Adapun beberapa faktor yang menyebabkan dinasti Bani Umayyah lemah dan

membawanya kepada kehancuran. Faktor-faktor itu antara lain adalah:

1. Sistem pergantian khalifah melalui garis keturunan yang lebih menekankan

aspek senioritas, pengaturannya tidak jelas dan Ketidak jelasan sistem

pergantian khalifah ini menyebabkan terjadinya persaingan yang tidak sehat

di kalangan anggota keluarga istana.

2. Lemahnya pemerintahan daulat Bani Umayyah juga disebabkan oleh sikap

hidup mewah di lingkungan istana sehingga anak-anak khalifah tidak sanggup

memikul beban berat kenegaraan tatkala mereka mewarisi kekuasaan.

Disamping itu, para Ulama banyak yang kecewa karena perhatian penguasa

terhadap perkembangan agama sangat kurang.
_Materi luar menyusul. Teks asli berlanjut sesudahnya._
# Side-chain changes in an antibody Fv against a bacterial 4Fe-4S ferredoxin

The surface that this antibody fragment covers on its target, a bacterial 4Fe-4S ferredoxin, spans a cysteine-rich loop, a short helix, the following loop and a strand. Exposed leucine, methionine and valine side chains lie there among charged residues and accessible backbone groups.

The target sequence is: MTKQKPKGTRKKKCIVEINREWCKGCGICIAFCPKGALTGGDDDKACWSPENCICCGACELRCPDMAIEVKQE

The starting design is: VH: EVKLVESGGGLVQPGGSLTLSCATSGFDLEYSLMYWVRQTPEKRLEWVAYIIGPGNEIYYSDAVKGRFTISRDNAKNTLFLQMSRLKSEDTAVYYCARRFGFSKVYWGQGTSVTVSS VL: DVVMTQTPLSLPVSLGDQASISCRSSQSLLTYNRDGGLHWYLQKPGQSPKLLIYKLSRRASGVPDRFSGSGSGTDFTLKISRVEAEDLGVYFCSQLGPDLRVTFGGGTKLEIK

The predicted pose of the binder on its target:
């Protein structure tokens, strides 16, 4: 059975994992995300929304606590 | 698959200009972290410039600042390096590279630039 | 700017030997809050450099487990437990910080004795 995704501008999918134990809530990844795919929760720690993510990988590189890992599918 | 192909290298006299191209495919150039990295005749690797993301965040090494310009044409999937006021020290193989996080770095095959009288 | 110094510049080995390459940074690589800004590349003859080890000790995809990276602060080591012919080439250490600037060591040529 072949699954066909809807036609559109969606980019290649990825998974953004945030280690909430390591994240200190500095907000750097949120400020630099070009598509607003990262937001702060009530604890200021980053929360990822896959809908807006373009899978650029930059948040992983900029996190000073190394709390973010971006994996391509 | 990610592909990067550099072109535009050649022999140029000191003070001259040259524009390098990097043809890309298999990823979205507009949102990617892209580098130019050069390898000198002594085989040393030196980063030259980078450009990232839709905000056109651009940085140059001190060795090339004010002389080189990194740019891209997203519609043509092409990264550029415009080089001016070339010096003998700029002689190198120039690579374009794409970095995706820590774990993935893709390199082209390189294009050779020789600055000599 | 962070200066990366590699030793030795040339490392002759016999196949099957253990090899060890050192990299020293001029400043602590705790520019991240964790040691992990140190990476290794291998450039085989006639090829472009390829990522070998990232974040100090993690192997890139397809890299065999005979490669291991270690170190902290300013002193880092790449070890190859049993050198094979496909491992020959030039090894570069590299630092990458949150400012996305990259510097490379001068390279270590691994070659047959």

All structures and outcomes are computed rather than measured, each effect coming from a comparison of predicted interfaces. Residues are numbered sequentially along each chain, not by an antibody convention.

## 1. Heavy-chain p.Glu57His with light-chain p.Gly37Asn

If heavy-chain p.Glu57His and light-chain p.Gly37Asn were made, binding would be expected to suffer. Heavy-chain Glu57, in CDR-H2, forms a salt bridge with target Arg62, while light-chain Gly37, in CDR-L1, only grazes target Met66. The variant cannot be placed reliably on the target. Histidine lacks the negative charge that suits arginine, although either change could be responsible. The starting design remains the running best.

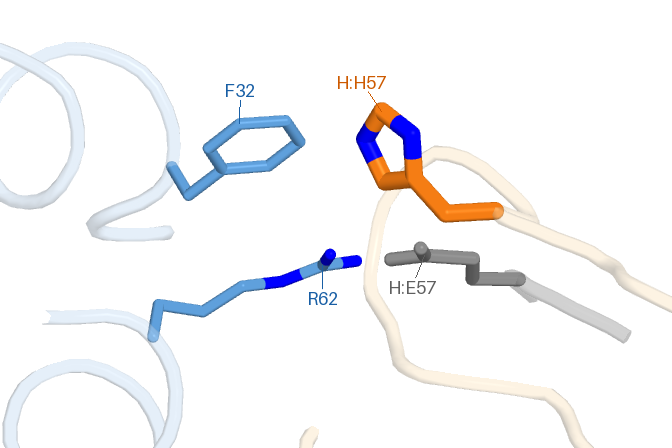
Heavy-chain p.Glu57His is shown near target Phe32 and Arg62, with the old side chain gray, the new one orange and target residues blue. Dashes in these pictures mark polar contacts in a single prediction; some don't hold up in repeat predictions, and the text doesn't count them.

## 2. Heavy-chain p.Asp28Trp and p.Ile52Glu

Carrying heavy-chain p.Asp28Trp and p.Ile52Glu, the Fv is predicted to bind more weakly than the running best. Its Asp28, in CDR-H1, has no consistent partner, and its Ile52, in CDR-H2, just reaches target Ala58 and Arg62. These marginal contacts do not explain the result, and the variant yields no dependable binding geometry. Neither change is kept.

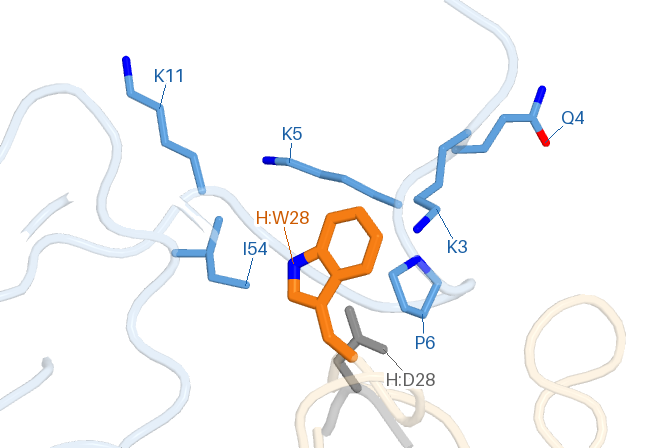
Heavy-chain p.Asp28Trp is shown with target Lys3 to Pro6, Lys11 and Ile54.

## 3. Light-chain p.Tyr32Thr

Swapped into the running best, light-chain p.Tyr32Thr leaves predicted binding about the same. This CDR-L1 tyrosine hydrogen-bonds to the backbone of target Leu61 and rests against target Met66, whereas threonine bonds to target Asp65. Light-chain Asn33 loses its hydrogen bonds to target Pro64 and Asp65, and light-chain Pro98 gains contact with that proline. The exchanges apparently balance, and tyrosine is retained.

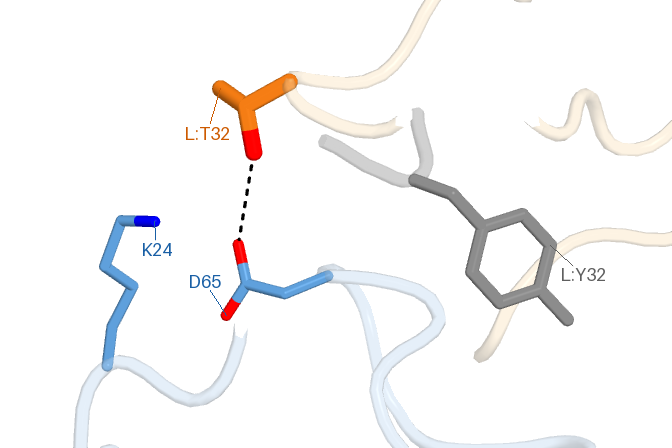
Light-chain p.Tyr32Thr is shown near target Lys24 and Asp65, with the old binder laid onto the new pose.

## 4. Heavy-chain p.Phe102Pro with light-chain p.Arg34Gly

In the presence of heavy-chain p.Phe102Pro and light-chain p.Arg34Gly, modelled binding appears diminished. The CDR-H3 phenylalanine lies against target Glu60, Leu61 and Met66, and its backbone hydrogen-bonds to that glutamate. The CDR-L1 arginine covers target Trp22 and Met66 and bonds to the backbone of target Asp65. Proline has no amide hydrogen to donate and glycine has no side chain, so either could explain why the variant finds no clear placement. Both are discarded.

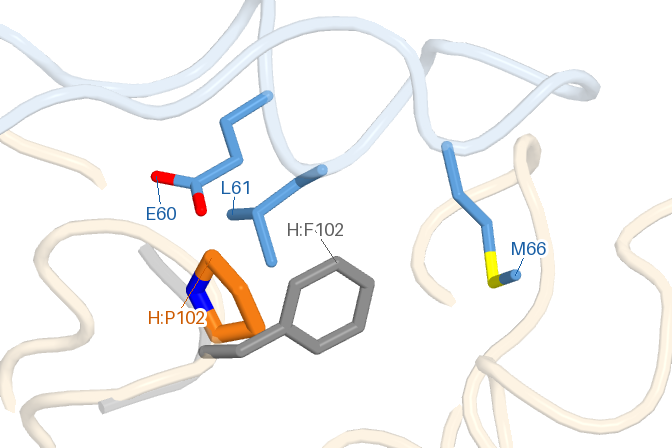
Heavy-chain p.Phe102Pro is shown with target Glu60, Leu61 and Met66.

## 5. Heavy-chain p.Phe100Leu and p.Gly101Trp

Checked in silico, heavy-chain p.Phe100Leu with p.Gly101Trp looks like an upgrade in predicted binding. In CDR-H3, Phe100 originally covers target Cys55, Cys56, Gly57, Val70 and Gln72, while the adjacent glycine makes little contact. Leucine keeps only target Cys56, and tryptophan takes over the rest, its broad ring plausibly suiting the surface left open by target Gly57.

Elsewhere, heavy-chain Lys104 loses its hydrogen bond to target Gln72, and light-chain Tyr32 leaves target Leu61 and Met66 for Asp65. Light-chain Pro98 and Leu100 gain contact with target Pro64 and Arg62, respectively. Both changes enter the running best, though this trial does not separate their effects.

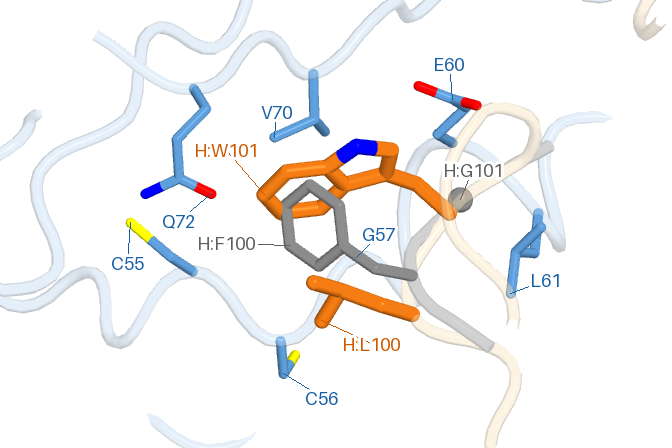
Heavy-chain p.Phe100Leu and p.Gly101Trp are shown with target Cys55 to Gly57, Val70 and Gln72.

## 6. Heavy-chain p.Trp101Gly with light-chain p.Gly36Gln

3. Latar belakang terbentuknya dinasti Bani Umayyah tidak bisa dipisahkan dari

konflik-konflik politik yang terjadi di masa Ali. Sisa-sisa Syi'ah (para

pengikut Abdullah bin Saba') dan Khawarij terus menjadi gerakan oposisi,

baik secara terbuka seperti di masa awal dan akhir maupun secara

tersembunyi seperti di masa pertengahan kekuasaan Bani Umayyah.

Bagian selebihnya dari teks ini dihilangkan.